Richard Cheney's speech to the Veterans of Foreign Wars wasn't only about promoting the warfare state. Cheney was also careful to note how warm he is to the welfare state: "the president has asked Congress for an 8 percent increase for veterans' health care and a 7 percent increase for veterans' programs overall." [Loud applause.]
With the audience warmed up with your money, Cheney got on to the business at hand, which is killing. If you don't want war with Iraq, says the vice president, you are engaging in "wishful thinking or willful blindness."
Actually, there is a third option: some people don't like unrelenting war mongering that seeks the wholesale demolition of Iraq, a once-liberal, once-wealthy country that has been painfully impoverished in eleven years of US bombings and sanctions, a war which will only incite more anger in the Moslem world, inspire more terror attacks, and provide an excuse for a further expansion of the police state at home.
Cheney said that Iraq and its government have to go because there is evidence those folks don't like us. Well, you know, that kind of thing happens when your stated goal is the annihilation of somebody else's country. People who live there, and in particular the government in charge, can become agitated.
What about the newest claims that Iraq will have nuclear weapons "very soon"? Well, it is hard to know what to make of them because such claims are, by now, so inevitable. Is there any country, no matter how poor, any group, no matter how disorganized and low tech, that the US would not claim is developing nuclear weapons should the US decide to attack it?
The Bush administration is capable of making false claims about anything, and no one doubts it. In fact, should it become public that the US has made up this nuclear weapons thing out of whole cloth, it can count on the neoconservative pundits to defend the right of the government to lie.
As for specifics concerning the regime's brutality, Cheney cited the case of Maj. Gen. Hussein Kamel, son-in-law to Saddam, who defected in 1995, told all to the CIA, and, on his return to Iraq as a CIA agent, was killed in a gun battle.
Imagine that: a government that doesn't take kindly to a high-ranking military defector who cooperates with the enemy. For doing far less, the Justice Department pursued Taliban John as a traitor, and wanted to execute him. Are we to conclude that the Bush administration thereby loses its right to govern?
As for James A. Baker III's remark that Saddam is "very skilled in the art of denial and deception," one can conjure up many regimes that fit that description.
Some commentators have noted how odd this Bush administration-fomented debate is. The New York Times calls the entire process "uncharacteristically public." If you think war is necessary, why engage in this very public cat-and-mouse game?

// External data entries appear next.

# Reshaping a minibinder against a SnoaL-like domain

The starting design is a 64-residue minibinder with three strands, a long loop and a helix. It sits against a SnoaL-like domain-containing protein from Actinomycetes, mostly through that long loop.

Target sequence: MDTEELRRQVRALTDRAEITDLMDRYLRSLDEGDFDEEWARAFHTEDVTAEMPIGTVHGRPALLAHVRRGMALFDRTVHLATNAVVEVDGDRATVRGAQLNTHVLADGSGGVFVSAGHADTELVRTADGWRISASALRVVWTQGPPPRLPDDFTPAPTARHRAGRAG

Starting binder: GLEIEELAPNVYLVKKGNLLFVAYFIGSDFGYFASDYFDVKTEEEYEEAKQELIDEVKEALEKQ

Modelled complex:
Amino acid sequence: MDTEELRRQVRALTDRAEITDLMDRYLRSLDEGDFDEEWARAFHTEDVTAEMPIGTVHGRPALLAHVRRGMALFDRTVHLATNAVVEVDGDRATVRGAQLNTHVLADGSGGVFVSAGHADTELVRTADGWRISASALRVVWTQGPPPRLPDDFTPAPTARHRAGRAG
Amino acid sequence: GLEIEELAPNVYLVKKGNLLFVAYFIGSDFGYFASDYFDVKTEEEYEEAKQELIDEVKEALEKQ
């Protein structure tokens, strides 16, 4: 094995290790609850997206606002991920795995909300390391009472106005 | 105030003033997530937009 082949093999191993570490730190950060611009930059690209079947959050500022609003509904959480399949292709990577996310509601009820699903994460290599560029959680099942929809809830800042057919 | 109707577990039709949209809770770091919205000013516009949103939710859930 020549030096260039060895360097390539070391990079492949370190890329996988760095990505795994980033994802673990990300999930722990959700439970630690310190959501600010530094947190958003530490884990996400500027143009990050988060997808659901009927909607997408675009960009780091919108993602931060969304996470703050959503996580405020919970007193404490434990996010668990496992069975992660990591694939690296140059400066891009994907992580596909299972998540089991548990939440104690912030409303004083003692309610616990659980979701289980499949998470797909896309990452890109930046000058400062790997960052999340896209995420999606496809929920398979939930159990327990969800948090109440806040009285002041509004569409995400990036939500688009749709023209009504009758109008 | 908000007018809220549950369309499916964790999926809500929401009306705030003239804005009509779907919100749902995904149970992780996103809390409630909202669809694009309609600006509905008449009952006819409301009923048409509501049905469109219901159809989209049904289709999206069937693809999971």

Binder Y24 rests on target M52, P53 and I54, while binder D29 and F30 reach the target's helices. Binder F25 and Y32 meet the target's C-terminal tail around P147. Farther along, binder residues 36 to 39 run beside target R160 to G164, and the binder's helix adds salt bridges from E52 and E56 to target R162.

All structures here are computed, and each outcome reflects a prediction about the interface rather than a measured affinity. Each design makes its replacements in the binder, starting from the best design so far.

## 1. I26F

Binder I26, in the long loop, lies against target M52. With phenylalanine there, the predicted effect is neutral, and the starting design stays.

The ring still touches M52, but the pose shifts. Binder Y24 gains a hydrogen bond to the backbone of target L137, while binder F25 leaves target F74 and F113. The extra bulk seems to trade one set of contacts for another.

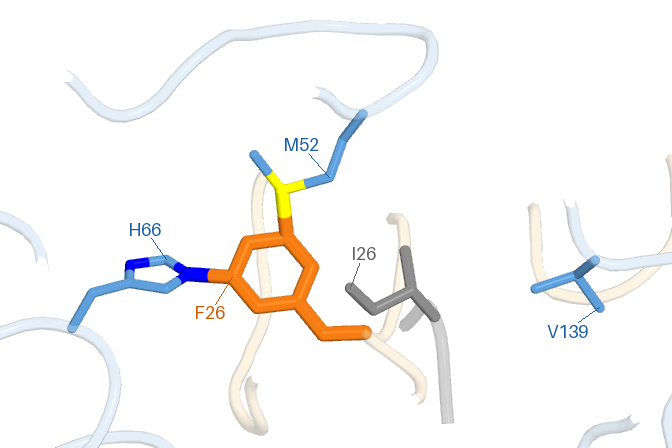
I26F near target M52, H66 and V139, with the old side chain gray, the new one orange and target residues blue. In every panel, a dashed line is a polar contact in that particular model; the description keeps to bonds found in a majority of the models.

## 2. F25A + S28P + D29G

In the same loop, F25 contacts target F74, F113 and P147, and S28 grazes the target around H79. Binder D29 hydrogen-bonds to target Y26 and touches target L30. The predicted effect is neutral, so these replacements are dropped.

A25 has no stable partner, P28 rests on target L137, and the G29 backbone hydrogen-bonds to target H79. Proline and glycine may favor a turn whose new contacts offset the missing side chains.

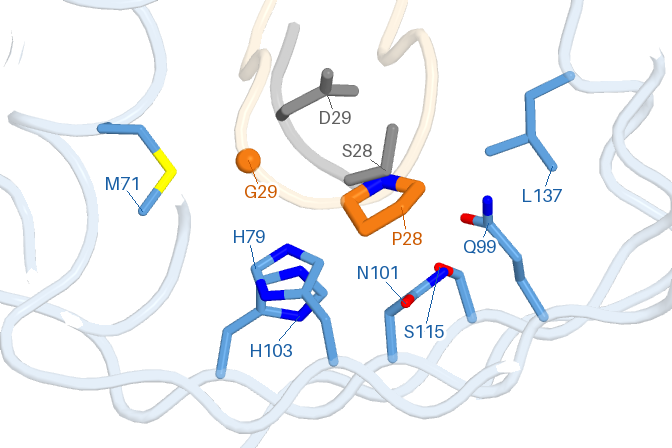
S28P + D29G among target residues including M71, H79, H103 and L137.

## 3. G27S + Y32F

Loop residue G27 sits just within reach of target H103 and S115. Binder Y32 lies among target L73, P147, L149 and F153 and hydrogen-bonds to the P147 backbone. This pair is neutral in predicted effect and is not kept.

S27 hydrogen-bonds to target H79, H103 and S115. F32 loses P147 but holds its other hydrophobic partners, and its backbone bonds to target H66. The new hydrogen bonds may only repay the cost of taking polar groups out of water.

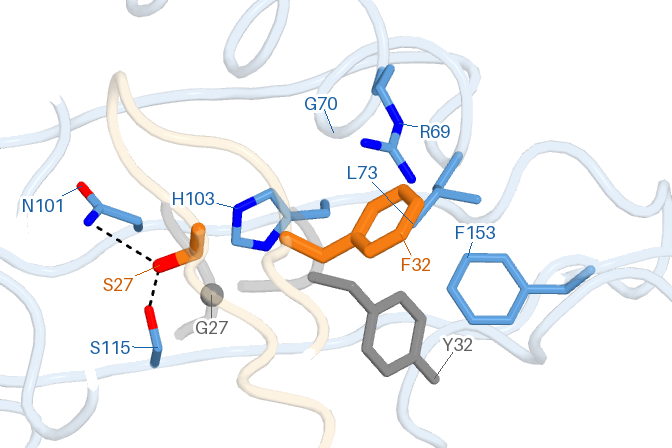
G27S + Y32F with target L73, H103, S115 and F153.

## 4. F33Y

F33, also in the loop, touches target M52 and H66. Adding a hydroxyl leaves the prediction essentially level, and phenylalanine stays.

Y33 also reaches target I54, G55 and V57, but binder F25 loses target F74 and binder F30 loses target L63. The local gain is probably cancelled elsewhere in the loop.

The answer is that the game has become something of a consumption good for our own rulers. Day in, day out, the debate rages: should we kill Saddam and replace him with something else and meanwhile bomb the country until the rocks bounce? Or should we wait until we can get our "allies" to go along, or until evidence appears that actually indicts the Iraqis?

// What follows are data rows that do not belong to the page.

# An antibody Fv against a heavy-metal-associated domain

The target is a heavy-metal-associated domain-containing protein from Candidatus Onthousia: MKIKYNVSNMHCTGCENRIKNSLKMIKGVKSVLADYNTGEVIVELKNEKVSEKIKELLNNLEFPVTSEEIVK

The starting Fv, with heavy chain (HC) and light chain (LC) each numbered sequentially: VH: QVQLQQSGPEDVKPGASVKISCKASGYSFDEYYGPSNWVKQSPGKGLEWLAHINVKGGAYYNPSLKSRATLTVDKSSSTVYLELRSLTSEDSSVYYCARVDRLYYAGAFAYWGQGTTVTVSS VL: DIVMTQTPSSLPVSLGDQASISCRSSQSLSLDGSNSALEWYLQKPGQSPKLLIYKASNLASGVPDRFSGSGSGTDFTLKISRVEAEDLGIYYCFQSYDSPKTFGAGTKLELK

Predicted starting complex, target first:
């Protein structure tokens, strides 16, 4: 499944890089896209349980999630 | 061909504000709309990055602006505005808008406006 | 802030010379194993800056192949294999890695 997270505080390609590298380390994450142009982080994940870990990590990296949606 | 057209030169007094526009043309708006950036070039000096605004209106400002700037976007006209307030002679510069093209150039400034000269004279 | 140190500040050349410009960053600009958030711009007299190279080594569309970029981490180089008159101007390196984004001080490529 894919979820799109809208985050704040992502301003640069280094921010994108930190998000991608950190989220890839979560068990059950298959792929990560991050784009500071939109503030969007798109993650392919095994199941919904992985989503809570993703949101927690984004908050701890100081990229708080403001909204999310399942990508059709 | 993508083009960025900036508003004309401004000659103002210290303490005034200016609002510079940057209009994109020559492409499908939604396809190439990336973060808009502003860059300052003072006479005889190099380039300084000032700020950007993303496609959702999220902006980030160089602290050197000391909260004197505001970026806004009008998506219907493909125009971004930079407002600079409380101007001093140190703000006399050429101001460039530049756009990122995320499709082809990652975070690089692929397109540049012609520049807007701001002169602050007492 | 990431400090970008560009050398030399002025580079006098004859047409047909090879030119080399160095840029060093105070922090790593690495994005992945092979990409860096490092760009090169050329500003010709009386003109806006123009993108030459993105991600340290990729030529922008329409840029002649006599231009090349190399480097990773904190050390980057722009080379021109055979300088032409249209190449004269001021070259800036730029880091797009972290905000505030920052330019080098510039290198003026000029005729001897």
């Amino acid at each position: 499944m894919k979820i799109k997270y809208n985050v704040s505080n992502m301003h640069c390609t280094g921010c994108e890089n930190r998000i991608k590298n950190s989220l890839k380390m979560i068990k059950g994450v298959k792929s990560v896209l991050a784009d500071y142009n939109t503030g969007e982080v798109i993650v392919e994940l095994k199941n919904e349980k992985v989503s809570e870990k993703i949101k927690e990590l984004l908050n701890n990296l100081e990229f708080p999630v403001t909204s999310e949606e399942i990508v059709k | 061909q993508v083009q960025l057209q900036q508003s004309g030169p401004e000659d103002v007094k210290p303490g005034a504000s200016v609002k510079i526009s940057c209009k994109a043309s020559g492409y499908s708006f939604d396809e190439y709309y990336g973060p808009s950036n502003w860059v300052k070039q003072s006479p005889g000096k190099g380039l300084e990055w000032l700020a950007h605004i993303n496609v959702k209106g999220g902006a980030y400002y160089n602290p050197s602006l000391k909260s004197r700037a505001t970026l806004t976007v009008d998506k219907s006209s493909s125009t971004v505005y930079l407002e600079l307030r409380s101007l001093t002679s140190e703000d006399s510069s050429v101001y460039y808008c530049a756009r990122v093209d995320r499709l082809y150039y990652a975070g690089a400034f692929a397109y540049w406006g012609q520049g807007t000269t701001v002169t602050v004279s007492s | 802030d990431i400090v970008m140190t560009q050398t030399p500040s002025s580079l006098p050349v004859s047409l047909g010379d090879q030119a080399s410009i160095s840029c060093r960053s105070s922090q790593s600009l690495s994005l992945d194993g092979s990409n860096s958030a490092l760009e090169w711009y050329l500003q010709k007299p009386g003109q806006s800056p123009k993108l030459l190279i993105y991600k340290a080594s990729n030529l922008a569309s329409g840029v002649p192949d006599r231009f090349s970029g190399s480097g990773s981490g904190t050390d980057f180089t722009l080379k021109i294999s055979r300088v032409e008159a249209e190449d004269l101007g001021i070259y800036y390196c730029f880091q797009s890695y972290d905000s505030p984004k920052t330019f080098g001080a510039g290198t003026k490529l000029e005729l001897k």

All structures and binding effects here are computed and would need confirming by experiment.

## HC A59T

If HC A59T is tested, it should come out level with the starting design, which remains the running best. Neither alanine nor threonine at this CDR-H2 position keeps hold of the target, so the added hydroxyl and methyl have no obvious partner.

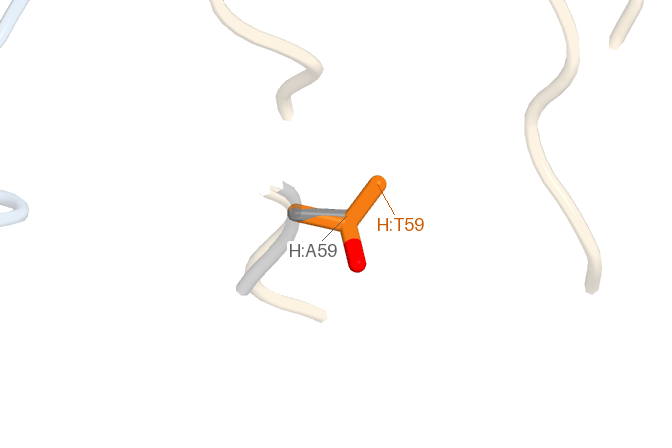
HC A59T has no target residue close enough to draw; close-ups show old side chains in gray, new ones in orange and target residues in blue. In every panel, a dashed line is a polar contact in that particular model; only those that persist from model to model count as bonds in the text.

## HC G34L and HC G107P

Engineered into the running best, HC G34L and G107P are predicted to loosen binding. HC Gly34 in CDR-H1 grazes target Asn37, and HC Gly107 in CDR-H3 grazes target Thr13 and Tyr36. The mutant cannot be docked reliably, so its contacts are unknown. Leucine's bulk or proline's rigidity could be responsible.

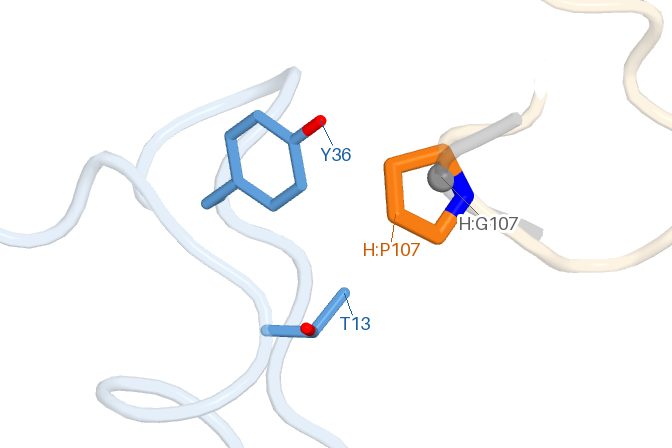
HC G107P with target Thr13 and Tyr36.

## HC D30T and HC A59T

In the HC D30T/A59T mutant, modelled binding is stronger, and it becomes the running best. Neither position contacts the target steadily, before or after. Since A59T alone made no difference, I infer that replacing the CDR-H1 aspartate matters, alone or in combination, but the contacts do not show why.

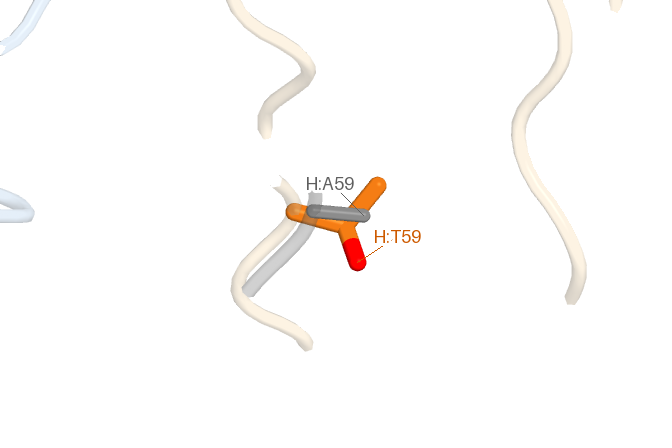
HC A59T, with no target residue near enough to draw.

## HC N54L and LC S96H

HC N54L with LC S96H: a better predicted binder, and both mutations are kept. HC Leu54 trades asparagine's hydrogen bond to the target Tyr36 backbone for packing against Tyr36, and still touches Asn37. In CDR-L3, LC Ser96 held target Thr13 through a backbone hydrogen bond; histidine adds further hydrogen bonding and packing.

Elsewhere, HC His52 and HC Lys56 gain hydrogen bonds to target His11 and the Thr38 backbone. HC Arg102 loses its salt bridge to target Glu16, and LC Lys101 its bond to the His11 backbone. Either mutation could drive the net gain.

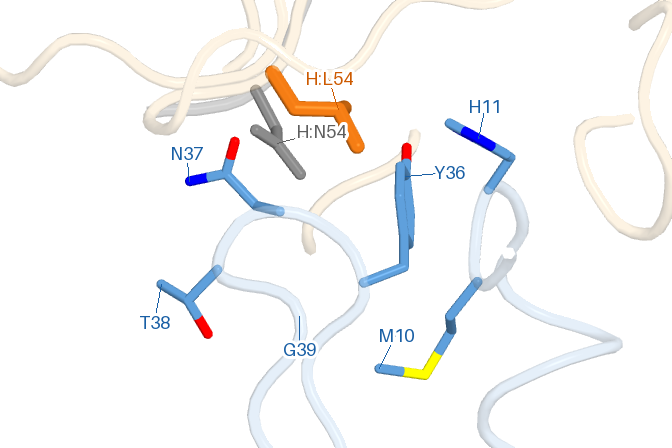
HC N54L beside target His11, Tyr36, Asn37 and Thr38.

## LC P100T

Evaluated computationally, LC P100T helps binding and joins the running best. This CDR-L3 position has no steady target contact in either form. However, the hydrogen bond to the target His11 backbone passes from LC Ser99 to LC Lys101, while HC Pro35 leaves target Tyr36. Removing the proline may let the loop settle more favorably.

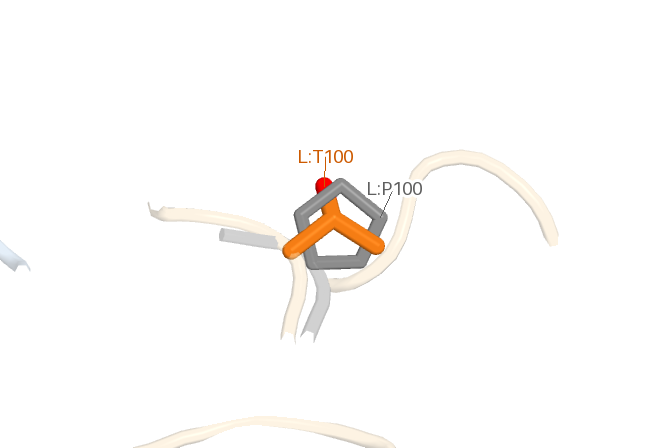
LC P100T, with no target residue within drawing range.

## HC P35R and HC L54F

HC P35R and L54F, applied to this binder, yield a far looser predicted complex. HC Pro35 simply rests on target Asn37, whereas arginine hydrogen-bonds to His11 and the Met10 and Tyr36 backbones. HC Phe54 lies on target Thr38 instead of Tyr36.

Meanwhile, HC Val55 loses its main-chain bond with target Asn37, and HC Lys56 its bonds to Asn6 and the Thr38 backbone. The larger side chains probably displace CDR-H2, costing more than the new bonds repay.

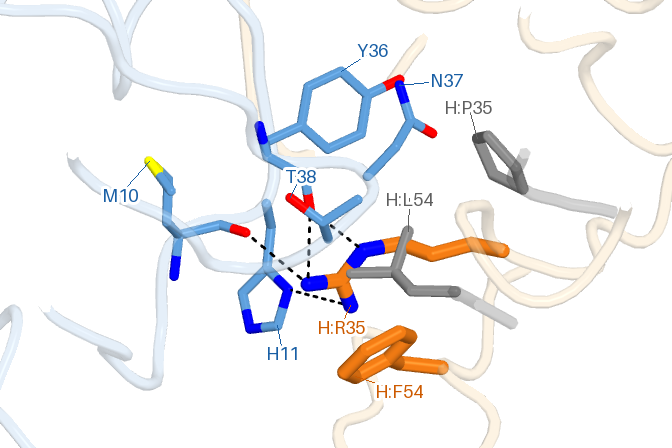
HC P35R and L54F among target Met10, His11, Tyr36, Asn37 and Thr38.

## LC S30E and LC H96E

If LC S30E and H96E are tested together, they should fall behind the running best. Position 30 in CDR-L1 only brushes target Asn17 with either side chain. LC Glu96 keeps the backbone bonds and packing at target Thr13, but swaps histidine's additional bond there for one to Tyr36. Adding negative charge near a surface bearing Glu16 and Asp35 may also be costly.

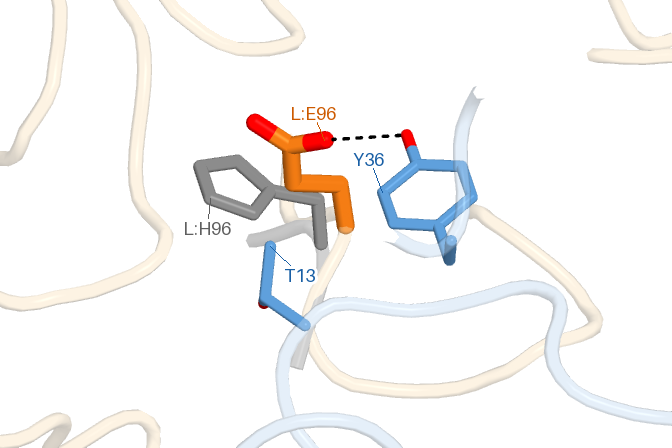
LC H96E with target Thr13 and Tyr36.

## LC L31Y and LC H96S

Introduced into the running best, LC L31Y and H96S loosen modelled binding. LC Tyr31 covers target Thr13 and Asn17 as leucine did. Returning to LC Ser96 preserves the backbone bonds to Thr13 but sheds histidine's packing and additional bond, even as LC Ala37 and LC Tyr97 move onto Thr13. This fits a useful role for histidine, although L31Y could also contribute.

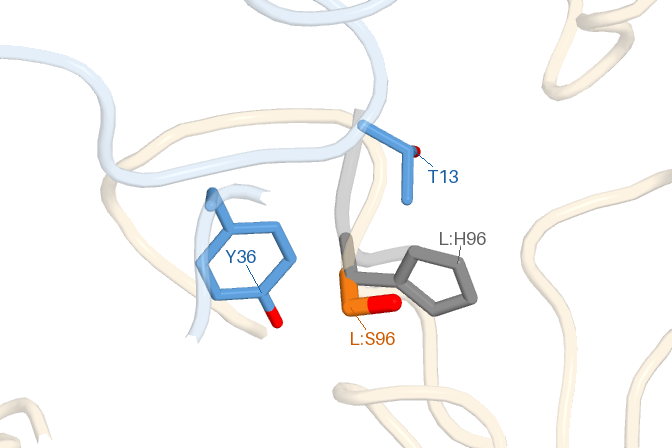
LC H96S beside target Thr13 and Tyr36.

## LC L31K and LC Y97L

In the end, regardless of the outcome, this game of on-again-off-again war produces the desired result. It broadcasts to the world that the US has the desire and the ability to hold any population anywhere hostage to the US war machine.
For the US, it is not a matter of war-making capacity; it is only a matter of will, and that decision, as Cheney has also made clear, will be decided not by Congress, as the Constitution requires, but by a junta of unelected civilian bureaucrats. It is their will, and not anyone else's, that will determine whether or not we are at war.
And what's the downside to all this bomb rattling? In part, higher oil prices for American consumers — who in government cares? — which is also likely to generate higher profits for large oil companies. After all, we've long known that Cheney is strongly against low oil prices.
As for precedents for holding an entire country hostage this way, Cheney cited the Congressional resolution against Iraq from eleven years ago, as if these resolutions have some sort of eternally binding authority. Clearly, these people think they can say just about anything, a privilege that comes with believing that you have the right to destroy anything and everything at will.
There are two major factors at work here. One is entirely personal. Cheney, Bush, and Baker are nursing a serious grudge against Saddam that dates to the term of Bush's father as president. They all have regrets that they didn't use the excuse of war the last time around to string up Saddam. There are oil interests at work too, of course.
Second, the Bush administration believes that it has found its groove in the war-making mode. Bush's own popularity ratings were their highest when he bombed Afghanistan, while at home the people were compliant and deferential. This is the dream of every government. In mundane policy matters, in contrast, Bush has experienced nothing but frustration.
A president with a grudge in love with his war-making persona, and a population largely convinced that the only path to security is amassing and using ever-more weapons of mass destruction: this is the dangerous situation in which we find ourselves. Never has it been more important for the friends of freedom to reassert the moral urgency of peace.
Beati pacifici quoniam filii Dei vocabuntur.